Когда поезд наконец подошел и откинулась лестница, Ольга позвала Нежина за собой одним взглядом. Единственный проводник недовольно всматривался в перрон из своей норы, напоминая выдру на обмелевшей реке, но даже так был совершенно безразличен. Ольга на ходу еще раз оглянулась и была поразительно хороша в уже знакомом Нежину цветастом сарафане. И он, забыв о зное и повсеместной прелости, шел.

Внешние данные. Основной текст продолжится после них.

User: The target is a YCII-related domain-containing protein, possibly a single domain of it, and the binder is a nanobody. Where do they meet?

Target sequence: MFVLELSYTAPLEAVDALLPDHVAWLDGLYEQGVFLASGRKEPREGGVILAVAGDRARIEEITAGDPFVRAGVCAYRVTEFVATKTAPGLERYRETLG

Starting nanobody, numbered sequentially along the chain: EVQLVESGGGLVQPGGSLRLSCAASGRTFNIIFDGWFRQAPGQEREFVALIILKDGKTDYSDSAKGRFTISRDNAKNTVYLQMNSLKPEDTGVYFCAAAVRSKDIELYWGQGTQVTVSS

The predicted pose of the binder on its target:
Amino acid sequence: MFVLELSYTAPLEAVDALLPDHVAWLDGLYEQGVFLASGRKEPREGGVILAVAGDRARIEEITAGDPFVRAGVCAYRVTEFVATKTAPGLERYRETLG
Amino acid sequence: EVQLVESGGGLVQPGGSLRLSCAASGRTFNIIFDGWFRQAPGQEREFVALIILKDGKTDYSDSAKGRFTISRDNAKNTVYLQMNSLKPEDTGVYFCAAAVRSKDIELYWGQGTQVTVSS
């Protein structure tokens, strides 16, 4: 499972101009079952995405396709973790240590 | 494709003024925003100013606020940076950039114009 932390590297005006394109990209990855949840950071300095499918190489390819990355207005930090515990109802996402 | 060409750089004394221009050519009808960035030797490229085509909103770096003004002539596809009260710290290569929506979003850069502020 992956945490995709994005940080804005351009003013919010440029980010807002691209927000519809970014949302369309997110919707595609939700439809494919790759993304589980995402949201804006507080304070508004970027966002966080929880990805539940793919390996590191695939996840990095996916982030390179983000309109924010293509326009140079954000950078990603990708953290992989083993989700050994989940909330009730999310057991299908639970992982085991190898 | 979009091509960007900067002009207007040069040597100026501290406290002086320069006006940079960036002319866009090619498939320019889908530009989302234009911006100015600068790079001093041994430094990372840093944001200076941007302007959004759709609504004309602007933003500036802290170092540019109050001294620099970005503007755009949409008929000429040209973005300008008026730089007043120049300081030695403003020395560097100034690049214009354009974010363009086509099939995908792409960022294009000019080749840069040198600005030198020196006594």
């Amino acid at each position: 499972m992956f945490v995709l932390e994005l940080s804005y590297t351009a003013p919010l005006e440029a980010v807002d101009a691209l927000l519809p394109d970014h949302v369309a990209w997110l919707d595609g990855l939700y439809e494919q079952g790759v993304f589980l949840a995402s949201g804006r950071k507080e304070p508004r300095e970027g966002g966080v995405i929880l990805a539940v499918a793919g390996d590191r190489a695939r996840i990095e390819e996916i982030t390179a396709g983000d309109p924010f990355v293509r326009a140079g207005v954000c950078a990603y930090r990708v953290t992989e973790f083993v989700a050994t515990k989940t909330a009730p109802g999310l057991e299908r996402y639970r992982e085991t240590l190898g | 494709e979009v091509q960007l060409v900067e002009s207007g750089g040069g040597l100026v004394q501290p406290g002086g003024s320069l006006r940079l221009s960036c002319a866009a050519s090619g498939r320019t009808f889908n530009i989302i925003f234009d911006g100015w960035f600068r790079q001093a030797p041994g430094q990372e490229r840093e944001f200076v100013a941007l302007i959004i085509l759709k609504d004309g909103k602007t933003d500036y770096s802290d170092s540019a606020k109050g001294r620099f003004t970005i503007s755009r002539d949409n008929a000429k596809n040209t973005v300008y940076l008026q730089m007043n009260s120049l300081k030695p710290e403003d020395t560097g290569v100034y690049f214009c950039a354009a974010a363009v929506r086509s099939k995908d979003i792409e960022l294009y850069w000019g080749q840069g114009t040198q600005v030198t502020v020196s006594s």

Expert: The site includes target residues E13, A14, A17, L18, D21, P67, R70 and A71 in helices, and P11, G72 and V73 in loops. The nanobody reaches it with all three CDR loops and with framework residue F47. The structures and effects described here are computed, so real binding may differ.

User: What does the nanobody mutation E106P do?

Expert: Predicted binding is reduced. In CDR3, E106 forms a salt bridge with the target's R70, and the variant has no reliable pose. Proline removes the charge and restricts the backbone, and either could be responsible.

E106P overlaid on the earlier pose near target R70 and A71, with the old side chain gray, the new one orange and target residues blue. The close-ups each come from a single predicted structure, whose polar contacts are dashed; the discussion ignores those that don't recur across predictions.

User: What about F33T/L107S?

В вагоне было очень шумно. Они пробирались к своим местам, приближаясь с тем вместе к эпицентру ропота. Говорило множество голосов, и, кажется, совершалось нечто торжественное. И Нежин поневоле нервничал. С некоторых полок взирали недовольные сонные лица, но в целом первая половина вагона была по большей части пуста. Все, по-видимому, столпились в одном месте. И вдруг сквозь шум голосов послышался детский писк. Ольга обернулась с сильнейшим изумлением на застывшем дельфийском лице, вокруг которого волной плеснулись ее тонкие волосы. Нежину и самому было порядочное диво. Давно вышел из употребления этот пронзительный, тяжелый для непривычных ушей звук.

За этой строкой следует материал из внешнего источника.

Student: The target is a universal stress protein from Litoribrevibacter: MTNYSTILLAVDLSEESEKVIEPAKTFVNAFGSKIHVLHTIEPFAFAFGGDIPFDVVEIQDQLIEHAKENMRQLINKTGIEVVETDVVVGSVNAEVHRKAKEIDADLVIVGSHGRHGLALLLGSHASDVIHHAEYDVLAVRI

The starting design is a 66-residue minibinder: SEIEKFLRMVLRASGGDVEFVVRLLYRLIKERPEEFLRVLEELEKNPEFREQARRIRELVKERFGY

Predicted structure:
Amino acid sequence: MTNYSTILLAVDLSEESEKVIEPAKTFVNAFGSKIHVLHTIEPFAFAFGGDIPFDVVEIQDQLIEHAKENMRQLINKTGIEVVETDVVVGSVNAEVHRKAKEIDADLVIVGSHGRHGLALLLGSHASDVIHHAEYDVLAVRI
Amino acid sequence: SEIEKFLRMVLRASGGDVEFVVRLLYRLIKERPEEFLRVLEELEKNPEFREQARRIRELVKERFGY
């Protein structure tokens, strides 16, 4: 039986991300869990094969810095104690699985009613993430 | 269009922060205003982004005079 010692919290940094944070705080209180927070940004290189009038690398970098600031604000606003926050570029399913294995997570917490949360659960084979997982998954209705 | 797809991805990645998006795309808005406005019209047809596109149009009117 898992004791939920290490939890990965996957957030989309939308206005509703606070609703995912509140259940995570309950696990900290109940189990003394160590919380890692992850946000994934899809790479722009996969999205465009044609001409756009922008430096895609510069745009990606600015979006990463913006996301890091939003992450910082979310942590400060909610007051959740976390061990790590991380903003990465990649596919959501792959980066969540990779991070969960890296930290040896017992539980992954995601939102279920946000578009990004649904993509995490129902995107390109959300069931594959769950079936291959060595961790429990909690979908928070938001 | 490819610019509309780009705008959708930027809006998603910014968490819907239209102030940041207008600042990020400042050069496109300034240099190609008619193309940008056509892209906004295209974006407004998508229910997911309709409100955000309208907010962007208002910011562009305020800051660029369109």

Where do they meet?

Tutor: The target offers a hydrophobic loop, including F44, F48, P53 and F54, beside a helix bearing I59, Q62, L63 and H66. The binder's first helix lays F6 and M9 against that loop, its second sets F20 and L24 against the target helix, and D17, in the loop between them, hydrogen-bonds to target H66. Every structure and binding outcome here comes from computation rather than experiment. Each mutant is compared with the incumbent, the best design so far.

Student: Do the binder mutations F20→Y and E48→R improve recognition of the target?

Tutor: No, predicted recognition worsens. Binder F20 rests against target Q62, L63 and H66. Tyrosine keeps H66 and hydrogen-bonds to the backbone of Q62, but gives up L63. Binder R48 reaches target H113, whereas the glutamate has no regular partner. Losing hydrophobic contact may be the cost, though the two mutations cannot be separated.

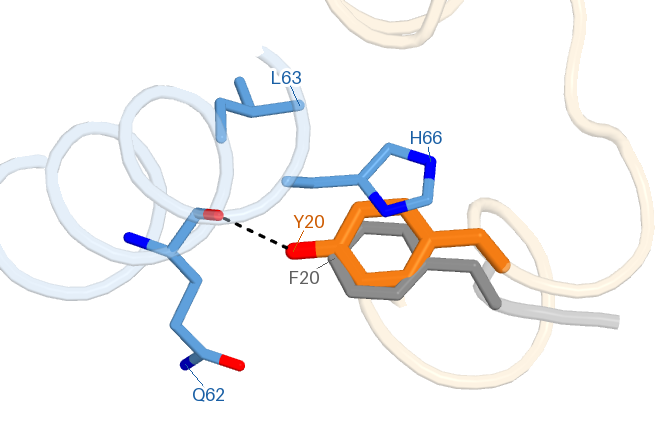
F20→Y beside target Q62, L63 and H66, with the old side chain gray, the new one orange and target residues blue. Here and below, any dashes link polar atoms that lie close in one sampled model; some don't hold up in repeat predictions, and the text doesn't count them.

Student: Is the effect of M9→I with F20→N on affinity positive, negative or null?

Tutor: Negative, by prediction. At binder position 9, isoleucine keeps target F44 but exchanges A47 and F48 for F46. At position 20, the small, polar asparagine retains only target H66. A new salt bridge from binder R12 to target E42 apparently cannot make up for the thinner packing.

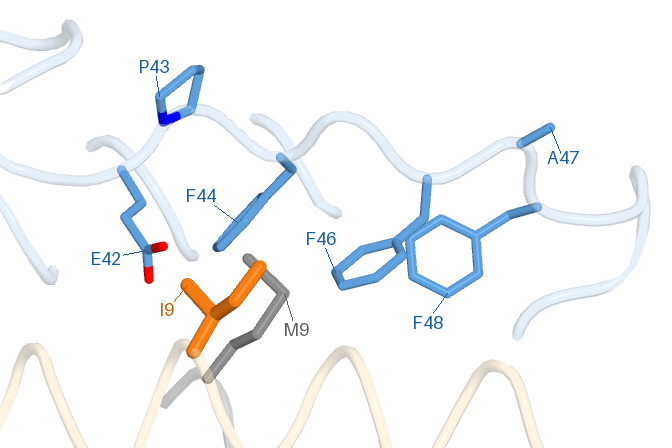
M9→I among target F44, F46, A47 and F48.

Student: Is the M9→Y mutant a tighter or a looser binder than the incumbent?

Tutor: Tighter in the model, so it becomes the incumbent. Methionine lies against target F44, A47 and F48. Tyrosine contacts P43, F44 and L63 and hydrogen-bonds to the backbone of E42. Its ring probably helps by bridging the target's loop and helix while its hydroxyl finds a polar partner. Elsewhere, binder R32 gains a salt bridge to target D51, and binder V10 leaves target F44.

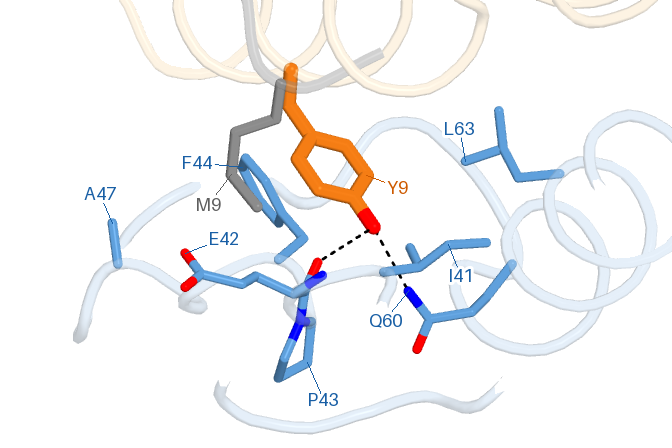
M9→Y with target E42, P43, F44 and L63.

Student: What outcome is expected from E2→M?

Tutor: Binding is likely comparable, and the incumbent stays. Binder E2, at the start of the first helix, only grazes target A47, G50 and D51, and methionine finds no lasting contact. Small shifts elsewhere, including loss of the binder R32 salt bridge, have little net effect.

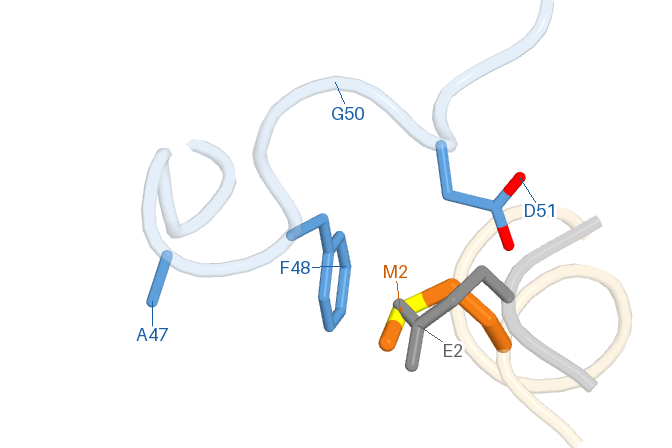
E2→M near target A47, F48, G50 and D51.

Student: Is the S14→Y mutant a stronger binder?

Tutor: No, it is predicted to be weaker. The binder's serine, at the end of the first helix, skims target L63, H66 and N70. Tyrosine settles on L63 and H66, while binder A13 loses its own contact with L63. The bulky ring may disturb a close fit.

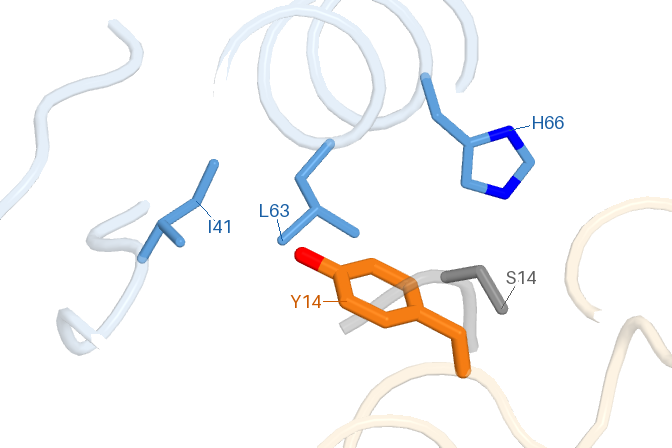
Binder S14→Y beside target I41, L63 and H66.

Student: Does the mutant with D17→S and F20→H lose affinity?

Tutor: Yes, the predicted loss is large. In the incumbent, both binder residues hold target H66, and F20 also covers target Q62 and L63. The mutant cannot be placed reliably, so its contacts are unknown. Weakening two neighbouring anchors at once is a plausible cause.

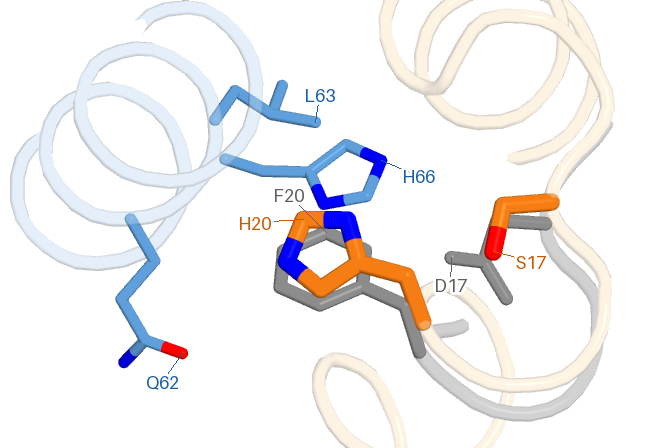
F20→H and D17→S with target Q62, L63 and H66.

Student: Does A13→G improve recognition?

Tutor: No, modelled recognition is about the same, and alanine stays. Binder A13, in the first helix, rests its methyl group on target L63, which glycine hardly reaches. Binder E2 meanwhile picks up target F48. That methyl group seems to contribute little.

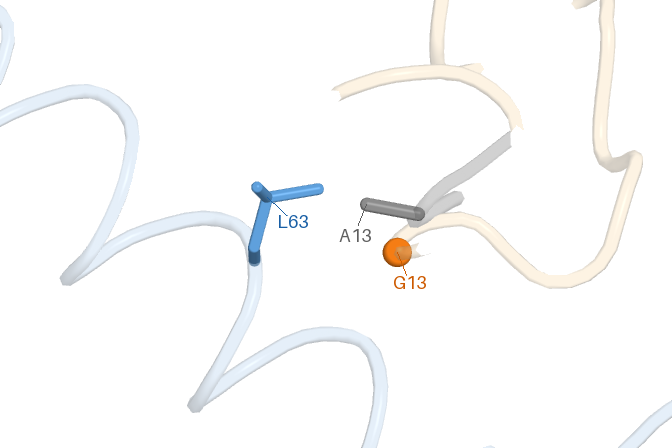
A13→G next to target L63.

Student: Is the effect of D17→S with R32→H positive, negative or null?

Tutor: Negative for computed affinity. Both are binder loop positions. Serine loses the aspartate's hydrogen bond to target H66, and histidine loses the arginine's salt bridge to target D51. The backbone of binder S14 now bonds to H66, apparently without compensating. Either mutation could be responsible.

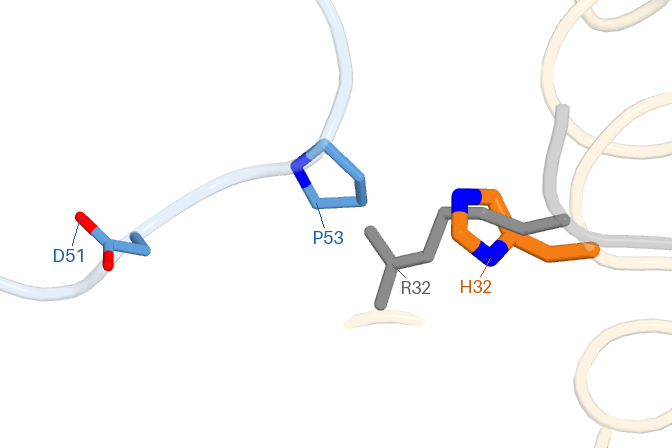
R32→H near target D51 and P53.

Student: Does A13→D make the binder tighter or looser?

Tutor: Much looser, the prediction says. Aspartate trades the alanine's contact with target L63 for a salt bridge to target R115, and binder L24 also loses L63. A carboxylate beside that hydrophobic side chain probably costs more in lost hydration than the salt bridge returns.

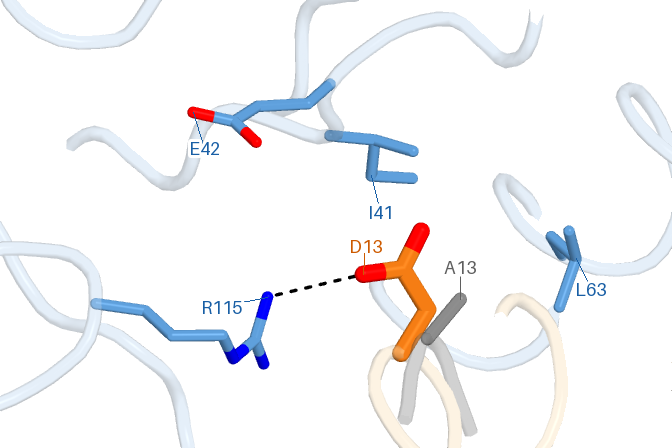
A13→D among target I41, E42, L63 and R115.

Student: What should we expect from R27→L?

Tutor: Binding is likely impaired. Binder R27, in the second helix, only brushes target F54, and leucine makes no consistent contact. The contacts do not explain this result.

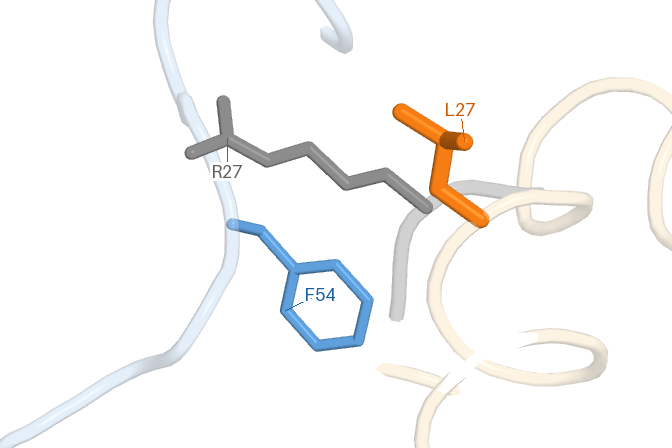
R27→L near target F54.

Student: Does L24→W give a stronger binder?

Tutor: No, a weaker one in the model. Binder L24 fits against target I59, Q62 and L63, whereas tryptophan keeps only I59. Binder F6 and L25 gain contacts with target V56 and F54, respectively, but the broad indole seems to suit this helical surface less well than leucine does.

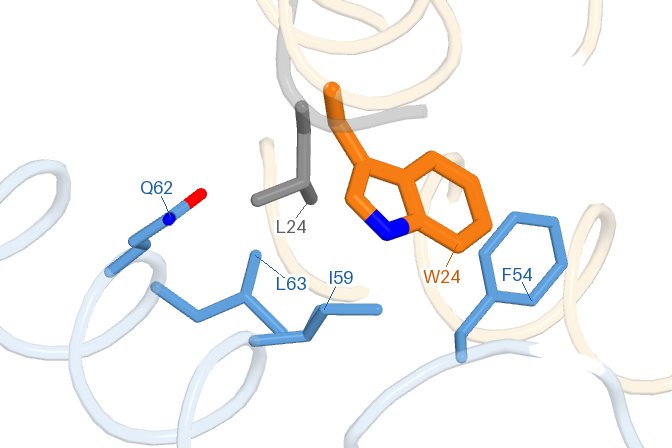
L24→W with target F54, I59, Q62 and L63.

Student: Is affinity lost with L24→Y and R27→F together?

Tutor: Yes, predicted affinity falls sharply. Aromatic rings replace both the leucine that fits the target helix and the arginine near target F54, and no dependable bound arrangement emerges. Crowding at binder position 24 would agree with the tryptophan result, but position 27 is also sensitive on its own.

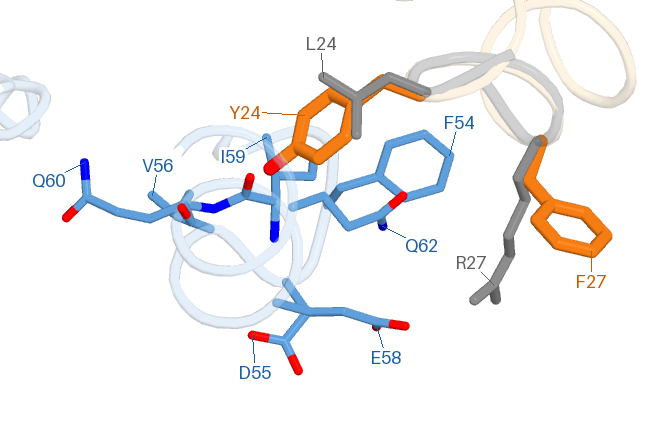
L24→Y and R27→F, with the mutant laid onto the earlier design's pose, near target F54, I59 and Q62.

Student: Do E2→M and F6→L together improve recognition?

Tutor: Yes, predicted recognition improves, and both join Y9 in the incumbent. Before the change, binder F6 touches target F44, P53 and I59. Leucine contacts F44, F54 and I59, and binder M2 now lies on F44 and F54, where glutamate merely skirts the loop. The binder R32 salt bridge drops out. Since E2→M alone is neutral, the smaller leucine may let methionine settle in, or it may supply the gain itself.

Центром горячечного внимания большинства пассажиров была молодая мамаша с рябыми щеками и коралловой родинкой на низком лбу. На коленях у нее восседал рослый младенец. Возраст Нежин определил очень приблизительно. Все малые дети для него были примерно годовалыми. Но в данном случае он нечаянно оказался вхож к правде. Мальчик глядел вяло и только при приближении чьего-нибудь незнакомого лица надрывно вскрикивал. Его высокая, точно неприступная башня, скошенная сзади голова неровно темнела от волос и, по всей видимости, представляла собой большую гордость матери, ежесекундно припадавшей к ней губами. Примечательная форма невольно заставляла обратить внимание на существо поблизости и выдавала в нем блаженного отца. Поверх красовались майка и кальсоны; на ногах – по-домашнему и одновременно в русле исконно местного обычая – стеганые тапки. Характерный блеск чуть косых, узко посаженных глаз неподдельно свидетельствовал о дорожных привычках и о воздушности всех членов, отчего, верно, и заламывались поминутно руки за голову, следом хлопали по тощим коленям и закидывали ногу на ногу. И все-таки после долгих блужданий по деталям небогатого костюма взгляд возвращался на лицо. И голову. А потом перескакивал обратно на ребенка, зевающего или всхлипывающего. Сходство было поразительным и в то же время неприятным. Чудилось, будто мать ласкает на коленях своего маленького гримасничающего любовника, раскормленного ради утешения. Сходство, пожалуй, не было таким явным, как сперва показалось Нежину, но скульптором была перехвачена суть.